» ASSIGNMENT:
Your task is to transcribe exactly, and only, the lines running from the one with "Problem 1. How" to the end of the listing below, inclusive, with every picture left out.
------------------------
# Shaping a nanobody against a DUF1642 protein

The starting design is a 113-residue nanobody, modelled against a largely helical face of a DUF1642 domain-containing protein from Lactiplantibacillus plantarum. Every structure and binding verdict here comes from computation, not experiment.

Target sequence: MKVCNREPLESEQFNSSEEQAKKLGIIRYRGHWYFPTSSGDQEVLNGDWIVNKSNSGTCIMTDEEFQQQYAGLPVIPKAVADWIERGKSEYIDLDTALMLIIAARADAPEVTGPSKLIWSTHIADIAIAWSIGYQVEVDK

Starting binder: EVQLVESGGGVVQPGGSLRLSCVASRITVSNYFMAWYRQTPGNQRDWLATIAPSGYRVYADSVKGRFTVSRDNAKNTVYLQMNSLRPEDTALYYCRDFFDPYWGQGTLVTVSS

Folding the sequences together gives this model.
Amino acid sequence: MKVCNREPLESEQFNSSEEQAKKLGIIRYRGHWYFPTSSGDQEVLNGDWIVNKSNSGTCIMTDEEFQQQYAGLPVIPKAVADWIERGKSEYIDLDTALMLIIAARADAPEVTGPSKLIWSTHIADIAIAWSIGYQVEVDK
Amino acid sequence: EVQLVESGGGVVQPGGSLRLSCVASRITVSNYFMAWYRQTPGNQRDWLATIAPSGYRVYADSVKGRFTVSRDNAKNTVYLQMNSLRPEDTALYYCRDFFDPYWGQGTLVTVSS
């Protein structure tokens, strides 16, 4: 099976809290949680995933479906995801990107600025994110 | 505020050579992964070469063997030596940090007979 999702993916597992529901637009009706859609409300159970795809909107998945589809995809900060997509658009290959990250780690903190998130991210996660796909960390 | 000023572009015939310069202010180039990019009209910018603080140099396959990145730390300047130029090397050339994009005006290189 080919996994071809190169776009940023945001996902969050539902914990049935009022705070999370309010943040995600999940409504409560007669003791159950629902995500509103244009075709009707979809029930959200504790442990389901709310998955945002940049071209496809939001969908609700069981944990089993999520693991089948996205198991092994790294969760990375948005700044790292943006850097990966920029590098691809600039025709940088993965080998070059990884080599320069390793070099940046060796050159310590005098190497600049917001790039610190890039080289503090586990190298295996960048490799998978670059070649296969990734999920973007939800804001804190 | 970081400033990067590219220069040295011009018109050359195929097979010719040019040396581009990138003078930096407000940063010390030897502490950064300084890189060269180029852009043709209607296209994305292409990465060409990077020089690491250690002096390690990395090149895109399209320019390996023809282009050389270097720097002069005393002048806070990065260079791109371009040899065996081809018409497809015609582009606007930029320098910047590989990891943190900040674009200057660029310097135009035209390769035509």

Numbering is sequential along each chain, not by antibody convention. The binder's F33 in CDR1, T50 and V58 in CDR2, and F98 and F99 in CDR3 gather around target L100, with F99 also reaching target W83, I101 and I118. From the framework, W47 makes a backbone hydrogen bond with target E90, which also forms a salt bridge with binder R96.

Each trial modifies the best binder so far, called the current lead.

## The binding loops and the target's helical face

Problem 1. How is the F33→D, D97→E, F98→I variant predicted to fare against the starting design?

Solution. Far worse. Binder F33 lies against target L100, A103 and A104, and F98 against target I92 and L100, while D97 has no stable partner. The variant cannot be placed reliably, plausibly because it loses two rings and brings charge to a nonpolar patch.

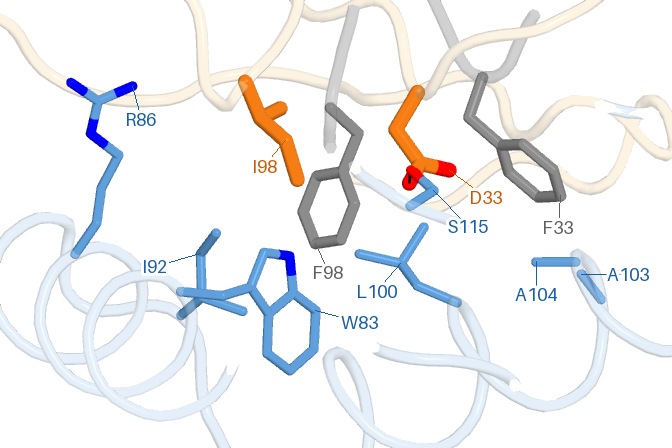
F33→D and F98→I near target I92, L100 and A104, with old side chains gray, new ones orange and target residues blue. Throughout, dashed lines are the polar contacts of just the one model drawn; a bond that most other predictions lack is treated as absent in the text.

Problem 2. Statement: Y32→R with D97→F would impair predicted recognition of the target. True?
------------------------
» RESULT OF THIS TASK:
Problem 1. How is the F33→D, D97→E, F98→I variant predicted to fare against the starting design?

Solution. Far worse. Binder F33 lies against target L100, A103 and A104, and F98 against target I92 and L100, while D97 has no stable partner. The variant cannot be placed reliably, plausibly because it loses two rings and brings charge to a nonpolar patch.

F33→D and F98→I near target I92, L100 and A104, with old side chains gray, new ones orange and target residues blue. Throughout, dashed lines are the polar contacts of just the one model drawn; a bond that most other predictions lack is treated as absent in the text.

Problem 2. Statement: Y32→R with D97→F would impair predicted recognition of the target. True?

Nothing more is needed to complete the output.